# WORK REQUIRED
Each line below with the string "nanobody" should be copied.

********************

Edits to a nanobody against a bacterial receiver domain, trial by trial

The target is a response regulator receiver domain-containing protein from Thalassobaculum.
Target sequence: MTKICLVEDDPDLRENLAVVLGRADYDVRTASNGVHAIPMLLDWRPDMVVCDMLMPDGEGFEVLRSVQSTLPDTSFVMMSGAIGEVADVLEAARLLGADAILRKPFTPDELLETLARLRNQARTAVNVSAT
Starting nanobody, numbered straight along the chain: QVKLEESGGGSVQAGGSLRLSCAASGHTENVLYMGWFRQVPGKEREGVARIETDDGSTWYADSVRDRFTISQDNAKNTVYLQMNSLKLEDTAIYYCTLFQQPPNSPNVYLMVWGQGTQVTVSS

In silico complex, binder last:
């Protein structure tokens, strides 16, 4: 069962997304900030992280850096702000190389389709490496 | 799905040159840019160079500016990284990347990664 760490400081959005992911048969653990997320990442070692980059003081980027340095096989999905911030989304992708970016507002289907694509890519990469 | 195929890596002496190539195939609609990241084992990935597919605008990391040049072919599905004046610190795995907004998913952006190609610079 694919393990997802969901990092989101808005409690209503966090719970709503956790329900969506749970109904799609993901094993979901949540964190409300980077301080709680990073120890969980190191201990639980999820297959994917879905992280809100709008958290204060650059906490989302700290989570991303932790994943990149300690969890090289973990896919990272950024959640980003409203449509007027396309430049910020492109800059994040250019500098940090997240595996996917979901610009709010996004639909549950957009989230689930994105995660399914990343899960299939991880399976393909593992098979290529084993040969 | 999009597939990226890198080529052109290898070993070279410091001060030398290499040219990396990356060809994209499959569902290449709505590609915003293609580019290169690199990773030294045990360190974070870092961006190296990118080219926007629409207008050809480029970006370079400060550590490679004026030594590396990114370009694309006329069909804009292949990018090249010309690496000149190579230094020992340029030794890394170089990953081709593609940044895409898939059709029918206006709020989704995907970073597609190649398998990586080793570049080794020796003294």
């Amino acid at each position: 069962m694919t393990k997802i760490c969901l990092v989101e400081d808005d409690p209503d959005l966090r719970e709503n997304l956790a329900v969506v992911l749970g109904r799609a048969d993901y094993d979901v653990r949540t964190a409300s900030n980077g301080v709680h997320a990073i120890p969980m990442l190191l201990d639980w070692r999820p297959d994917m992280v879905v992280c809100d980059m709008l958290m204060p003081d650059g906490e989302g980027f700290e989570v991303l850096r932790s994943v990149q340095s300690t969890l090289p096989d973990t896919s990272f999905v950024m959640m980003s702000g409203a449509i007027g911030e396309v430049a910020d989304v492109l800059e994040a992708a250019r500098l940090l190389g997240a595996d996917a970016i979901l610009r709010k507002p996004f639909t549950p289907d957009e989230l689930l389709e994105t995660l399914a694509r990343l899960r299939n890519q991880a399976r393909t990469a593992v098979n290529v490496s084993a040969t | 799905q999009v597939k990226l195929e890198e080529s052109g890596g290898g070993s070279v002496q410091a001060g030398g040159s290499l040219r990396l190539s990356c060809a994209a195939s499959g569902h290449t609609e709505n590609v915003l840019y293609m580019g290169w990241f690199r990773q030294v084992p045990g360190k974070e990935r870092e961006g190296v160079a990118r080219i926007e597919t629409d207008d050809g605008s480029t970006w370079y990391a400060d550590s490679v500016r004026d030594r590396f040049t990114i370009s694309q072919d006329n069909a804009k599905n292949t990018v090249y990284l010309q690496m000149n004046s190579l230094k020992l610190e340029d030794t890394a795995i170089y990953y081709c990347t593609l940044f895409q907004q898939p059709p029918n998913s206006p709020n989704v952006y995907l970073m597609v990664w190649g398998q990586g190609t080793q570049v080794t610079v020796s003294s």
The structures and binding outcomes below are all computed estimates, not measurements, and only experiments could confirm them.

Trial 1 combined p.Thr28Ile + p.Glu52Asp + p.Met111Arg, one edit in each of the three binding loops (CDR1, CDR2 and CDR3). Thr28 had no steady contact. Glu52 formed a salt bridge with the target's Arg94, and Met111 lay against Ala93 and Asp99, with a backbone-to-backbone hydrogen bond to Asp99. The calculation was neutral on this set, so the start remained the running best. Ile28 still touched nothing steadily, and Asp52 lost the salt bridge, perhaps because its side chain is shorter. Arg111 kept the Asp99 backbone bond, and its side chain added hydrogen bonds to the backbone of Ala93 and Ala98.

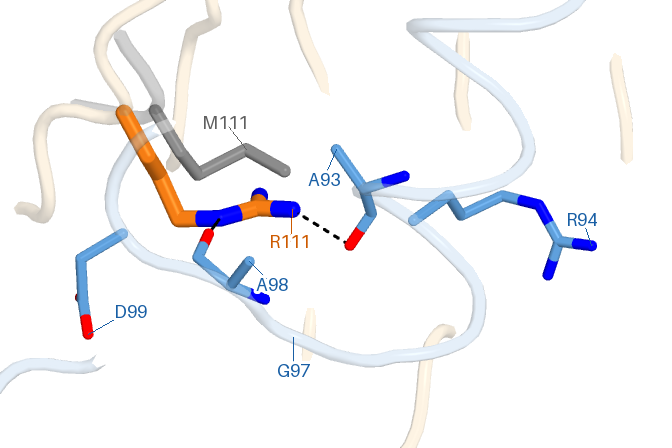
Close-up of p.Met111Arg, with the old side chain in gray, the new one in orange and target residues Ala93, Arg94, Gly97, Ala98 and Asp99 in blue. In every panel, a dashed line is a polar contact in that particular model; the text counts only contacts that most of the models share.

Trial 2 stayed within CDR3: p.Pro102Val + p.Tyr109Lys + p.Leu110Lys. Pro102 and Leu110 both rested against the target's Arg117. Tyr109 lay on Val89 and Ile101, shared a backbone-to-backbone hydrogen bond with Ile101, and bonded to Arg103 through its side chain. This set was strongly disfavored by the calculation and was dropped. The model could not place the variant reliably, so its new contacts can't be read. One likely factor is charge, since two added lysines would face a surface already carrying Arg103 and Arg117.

********************

# EXERCISE OUTPUT
Edits to a nanobody against a bacterial receiver domain, trial by trial
Starting nanobody, numbered straight along the chain: QVKLEESGGGSVQAGGSLRLSCAASGHTENVLYMGWFRQVPGKEREGVARIETDDGSTWYADSVRDRFTISQDNAKNTVYLQMNSLKLEDTAIYYCTLFQQPPNSPNVYLMVWGQGTQVTVSS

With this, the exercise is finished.